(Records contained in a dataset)

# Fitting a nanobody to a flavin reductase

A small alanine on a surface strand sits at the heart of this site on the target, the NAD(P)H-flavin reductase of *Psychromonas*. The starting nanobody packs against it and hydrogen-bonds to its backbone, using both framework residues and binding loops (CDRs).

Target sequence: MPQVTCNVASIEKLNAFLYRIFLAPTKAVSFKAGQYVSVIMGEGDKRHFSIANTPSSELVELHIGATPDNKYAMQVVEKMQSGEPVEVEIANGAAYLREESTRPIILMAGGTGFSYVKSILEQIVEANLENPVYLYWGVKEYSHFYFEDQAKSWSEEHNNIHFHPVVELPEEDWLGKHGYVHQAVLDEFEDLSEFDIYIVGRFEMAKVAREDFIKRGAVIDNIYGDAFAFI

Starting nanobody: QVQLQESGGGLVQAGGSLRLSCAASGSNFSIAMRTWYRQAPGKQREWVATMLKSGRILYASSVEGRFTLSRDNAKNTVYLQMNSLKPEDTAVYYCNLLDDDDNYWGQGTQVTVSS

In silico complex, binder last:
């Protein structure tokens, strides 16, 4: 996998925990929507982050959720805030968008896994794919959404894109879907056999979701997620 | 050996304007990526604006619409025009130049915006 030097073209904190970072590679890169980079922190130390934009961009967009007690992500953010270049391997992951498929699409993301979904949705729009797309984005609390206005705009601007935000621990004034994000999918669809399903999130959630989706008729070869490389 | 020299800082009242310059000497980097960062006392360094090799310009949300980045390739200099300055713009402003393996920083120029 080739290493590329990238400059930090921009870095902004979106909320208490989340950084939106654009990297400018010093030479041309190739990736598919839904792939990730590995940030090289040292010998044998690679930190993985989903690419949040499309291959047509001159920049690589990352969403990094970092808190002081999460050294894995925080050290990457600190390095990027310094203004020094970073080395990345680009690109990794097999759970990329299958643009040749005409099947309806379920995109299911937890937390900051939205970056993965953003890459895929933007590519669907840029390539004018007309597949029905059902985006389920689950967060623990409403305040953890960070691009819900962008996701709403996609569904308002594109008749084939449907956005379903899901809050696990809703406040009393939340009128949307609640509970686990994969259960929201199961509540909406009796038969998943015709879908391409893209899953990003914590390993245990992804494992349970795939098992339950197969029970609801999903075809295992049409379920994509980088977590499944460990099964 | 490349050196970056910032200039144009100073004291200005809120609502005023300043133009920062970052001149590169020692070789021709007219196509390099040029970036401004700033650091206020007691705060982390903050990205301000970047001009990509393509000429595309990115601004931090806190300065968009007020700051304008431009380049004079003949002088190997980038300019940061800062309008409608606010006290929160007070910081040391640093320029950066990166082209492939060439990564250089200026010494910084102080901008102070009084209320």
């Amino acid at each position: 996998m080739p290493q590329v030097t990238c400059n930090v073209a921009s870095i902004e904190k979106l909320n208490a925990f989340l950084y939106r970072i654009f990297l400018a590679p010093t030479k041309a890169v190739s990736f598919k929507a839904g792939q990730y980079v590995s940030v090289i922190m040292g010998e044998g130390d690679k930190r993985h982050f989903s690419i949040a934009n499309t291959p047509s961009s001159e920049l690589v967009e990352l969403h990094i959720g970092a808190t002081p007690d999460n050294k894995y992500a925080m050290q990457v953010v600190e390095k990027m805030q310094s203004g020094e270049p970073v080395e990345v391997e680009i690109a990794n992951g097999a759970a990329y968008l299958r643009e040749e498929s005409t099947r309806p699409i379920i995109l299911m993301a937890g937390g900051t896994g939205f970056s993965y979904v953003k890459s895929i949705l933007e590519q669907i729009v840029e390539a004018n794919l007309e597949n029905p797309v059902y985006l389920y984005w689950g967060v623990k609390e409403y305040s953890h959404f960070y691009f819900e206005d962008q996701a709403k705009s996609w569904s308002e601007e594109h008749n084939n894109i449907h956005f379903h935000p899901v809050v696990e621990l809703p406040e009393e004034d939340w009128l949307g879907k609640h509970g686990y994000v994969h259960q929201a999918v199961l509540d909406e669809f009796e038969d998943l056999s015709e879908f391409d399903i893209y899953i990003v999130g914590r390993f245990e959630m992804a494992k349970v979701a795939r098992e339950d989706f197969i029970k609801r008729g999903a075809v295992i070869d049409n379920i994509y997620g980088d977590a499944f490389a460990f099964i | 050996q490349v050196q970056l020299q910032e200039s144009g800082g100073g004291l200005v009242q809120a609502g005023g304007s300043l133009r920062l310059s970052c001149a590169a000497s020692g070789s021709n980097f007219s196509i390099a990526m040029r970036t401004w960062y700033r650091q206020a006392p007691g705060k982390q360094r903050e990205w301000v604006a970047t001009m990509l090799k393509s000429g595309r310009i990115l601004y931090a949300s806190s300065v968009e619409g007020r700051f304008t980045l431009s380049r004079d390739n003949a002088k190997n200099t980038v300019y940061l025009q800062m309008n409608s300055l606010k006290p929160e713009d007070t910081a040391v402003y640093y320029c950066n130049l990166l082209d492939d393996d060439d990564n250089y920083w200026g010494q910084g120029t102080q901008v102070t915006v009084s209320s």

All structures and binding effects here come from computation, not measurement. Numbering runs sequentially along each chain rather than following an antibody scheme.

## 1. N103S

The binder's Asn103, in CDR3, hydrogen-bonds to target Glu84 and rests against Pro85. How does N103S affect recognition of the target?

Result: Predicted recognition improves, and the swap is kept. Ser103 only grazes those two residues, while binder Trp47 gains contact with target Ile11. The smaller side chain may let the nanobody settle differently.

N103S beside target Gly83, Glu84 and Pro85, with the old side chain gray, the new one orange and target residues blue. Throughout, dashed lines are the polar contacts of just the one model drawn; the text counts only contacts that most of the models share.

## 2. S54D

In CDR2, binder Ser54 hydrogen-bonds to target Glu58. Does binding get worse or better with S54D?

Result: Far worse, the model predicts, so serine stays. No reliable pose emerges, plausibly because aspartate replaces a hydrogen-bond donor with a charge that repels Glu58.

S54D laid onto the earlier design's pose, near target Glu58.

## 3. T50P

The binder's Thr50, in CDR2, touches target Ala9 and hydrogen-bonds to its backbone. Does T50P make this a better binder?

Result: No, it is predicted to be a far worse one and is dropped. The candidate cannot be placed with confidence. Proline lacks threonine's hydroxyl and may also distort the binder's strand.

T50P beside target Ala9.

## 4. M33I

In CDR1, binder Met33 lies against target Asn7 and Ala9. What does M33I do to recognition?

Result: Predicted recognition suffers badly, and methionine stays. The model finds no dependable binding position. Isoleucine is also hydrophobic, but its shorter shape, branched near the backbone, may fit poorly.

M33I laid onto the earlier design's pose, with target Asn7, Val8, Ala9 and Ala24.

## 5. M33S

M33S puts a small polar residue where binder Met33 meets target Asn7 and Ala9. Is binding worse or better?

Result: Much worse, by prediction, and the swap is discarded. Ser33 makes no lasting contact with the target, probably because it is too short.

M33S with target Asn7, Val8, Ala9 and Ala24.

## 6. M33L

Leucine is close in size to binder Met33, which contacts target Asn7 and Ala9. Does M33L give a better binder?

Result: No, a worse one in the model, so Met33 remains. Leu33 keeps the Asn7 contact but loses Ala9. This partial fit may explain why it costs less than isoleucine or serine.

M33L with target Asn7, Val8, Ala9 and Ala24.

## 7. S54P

● Required work:
An exact copy of the lines from the one holding "Result: No, a" through the end of the data is the whole answer.

● Output:
Result: No, a worse one in the model, so Met33 remains. Leu33 keeps the Asn7 contact but loses Ala9. This partial fit may explain why it costs less than isoleucine or serine.

M33L with target Asn7, Val8, Ala9 and Ala24.

## 7. S54P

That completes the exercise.